2. Such RSU's will (i) vest as to 20% of such RSUs in the event that the closing price of the Issuer's Common Stock for a period of at 65 trading days is $7.00; (ii) vest as to 30% of such RSUs in the event that the closing price of the Issuer's Common Stock for a period of at 65 trading days is $10.00 and (iii) vest as to 50% of such RSUs in the event that the closing price of the Issuer's Common Stock for a period of at 65 trading days is $15.00.
3. The purchase prices reported in column 4 of Table I represent the weighted average purchase price of the shares purchased, ranging from $3.35 to $4.35 per share. Upon request by the Commission staff, the Issuer or a security holder of the Issuer, the Reporting Person will provide full information regarding the number of shares purchased at each separate price.
4. The purchase prices reported in column 4 of Table I represent the weighted average purchase price of the shares purchased, ranging from $4.24 to $4.35 per share.
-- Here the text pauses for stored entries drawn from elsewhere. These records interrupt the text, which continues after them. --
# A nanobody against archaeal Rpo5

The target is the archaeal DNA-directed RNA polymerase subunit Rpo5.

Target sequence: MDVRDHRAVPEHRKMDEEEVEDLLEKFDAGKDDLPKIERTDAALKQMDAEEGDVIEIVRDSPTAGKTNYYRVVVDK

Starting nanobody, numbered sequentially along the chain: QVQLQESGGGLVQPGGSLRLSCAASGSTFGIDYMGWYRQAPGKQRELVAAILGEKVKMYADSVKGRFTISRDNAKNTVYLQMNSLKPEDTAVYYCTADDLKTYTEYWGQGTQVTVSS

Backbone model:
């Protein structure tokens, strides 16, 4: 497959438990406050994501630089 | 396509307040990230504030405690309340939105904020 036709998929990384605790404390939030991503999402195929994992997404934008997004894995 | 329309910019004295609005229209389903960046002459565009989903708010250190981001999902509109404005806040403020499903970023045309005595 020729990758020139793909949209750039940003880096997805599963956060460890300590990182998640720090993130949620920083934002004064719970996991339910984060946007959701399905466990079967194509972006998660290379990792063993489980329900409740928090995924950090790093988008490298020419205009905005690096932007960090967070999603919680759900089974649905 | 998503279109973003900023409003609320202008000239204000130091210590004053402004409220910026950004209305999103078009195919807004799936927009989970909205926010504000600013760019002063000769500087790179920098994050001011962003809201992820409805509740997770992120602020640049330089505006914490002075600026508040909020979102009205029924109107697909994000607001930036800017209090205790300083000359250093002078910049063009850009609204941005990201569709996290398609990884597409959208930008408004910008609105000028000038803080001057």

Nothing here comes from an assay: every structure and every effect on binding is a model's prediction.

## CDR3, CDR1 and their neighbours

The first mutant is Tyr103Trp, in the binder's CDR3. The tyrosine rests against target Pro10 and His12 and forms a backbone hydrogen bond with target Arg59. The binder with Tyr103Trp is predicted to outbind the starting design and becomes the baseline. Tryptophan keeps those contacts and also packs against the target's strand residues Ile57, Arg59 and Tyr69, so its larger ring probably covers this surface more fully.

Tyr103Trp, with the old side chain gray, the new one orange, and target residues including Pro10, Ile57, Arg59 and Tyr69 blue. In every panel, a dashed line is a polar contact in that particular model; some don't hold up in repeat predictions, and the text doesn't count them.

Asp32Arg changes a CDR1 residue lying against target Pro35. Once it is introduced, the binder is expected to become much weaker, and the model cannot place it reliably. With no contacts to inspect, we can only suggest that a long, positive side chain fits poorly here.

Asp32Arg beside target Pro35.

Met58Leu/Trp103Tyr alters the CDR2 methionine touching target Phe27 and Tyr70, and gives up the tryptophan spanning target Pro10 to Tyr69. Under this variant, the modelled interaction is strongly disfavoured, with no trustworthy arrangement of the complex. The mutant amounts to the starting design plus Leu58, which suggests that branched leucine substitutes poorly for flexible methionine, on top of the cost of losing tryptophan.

Upon request by the Commission staff, the Issuer or a security holder of the Issuer, the Reporting Person will provide full information regarding the number of shares purchased at each separate price
5. Shares are held by an immediate family member. The Reporting Person disclaims beneficial ownership of such shares, except to the extent of his pecuniary interest therein.
6. The stock option will vest ratably on the first four anniversaries of the date of grant. Options may be settled in Common Stock or cash, at the election of the Issuer.
Remarks:
Mark Del Priore, Attorney-in-Fact 08/25/2017
** Signature of Reporting Person Date
Reminder: Report on a separate line for each class of securities beneficially owned directly or indirectly.
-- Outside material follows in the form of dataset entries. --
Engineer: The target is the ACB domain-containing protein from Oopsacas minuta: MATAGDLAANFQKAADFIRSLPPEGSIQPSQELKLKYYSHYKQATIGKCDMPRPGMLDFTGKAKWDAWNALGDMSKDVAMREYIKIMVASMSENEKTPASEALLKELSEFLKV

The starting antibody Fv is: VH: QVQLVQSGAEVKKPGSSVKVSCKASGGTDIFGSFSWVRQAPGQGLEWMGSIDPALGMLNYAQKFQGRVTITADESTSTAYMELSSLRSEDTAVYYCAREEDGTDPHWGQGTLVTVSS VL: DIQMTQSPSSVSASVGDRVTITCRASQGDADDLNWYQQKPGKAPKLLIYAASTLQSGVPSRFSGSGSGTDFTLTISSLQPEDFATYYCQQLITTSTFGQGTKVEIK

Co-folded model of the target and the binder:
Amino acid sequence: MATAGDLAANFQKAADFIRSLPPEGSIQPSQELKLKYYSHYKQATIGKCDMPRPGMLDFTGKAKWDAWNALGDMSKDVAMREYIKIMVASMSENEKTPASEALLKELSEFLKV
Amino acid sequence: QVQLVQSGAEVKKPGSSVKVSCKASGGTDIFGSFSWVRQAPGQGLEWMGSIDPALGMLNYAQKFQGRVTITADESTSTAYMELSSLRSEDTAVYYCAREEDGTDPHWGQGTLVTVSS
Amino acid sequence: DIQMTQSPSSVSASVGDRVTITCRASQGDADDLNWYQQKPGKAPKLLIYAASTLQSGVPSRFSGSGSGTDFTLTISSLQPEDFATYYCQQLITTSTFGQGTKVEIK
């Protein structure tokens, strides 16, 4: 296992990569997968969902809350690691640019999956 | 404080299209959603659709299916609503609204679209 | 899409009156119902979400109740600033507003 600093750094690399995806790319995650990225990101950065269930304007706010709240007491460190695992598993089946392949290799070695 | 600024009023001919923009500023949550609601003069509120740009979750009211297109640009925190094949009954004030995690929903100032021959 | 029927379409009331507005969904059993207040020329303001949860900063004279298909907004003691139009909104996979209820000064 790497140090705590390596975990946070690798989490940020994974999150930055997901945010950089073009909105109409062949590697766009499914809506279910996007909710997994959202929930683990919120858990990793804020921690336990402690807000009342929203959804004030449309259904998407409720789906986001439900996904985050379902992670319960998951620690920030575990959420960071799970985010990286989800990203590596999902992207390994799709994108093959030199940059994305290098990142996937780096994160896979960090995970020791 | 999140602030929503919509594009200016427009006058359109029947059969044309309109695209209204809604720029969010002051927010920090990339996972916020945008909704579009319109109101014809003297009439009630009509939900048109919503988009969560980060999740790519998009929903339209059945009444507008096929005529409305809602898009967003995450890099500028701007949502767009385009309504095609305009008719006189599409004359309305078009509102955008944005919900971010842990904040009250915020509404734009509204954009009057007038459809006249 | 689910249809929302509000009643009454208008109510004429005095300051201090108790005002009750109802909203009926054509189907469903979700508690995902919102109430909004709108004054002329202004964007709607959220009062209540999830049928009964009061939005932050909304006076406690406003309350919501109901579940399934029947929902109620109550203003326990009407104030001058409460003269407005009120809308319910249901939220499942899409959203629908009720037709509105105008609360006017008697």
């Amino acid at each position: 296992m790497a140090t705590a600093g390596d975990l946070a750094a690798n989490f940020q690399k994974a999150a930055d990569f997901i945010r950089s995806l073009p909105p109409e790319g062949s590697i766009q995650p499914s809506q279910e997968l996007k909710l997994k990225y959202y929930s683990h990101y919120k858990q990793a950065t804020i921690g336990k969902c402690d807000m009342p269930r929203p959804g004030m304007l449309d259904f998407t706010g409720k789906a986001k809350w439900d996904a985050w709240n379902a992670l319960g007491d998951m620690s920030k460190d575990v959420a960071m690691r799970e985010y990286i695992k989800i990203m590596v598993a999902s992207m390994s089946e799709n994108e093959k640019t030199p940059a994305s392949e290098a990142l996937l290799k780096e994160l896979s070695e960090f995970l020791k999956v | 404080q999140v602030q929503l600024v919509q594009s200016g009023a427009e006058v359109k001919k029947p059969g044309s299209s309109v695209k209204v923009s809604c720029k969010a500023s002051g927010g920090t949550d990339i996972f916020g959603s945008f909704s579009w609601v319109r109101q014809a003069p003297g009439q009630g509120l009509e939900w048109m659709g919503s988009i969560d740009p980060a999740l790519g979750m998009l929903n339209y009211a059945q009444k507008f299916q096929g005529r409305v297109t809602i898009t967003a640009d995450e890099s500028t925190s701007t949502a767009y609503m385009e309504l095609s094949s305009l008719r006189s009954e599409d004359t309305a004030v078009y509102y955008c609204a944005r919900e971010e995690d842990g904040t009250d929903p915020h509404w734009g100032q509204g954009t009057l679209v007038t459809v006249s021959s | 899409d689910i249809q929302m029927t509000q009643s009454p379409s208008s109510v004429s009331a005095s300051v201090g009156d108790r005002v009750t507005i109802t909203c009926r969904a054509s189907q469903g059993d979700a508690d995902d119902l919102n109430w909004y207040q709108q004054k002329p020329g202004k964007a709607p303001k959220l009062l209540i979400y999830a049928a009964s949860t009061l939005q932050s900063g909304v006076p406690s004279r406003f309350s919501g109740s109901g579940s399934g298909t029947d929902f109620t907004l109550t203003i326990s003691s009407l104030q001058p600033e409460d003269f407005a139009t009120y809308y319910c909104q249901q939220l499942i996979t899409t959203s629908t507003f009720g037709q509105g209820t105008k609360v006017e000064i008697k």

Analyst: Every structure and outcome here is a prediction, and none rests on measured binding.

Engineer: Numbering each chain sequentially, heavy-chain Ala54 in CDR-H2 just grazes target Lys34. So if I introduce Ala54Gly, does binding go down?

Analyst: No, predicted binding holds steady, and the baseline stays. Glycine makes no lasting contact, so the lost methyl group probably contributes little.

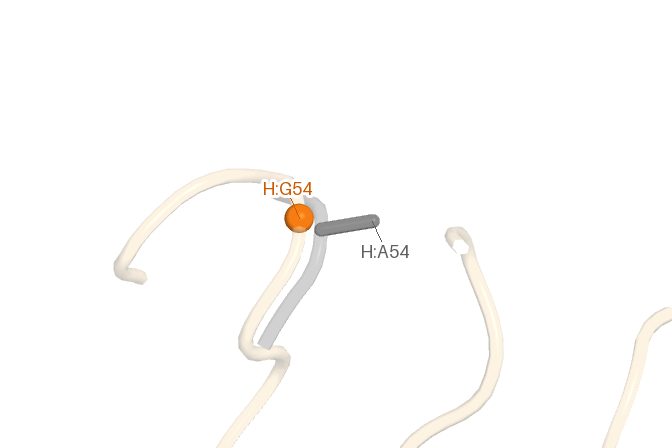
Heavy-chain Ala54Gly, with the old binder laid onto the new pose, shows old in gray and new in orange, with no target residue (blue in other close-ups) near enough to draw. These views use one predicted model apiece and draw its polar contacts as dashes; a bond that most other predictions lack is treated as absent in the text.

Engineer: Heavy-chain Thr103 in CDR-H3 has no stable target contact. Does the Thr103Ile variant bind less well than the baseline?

* If the form is filed by more than one reporting person, see Instruction 4 (b)(v).
** Intentional misstatements or omissions of facts constitute Federal Criminal Violations See 18 U.S.C. 1001 and 15 U.S.C. 78ff(a).
Note: File three copies of this Form, one of which must be manually signed. If space is insufficient, see Instruction 6 for procedure.
Persons who respond to the collection of information contained in this form are not required to respond unless the form displays a currently valid OMB Number.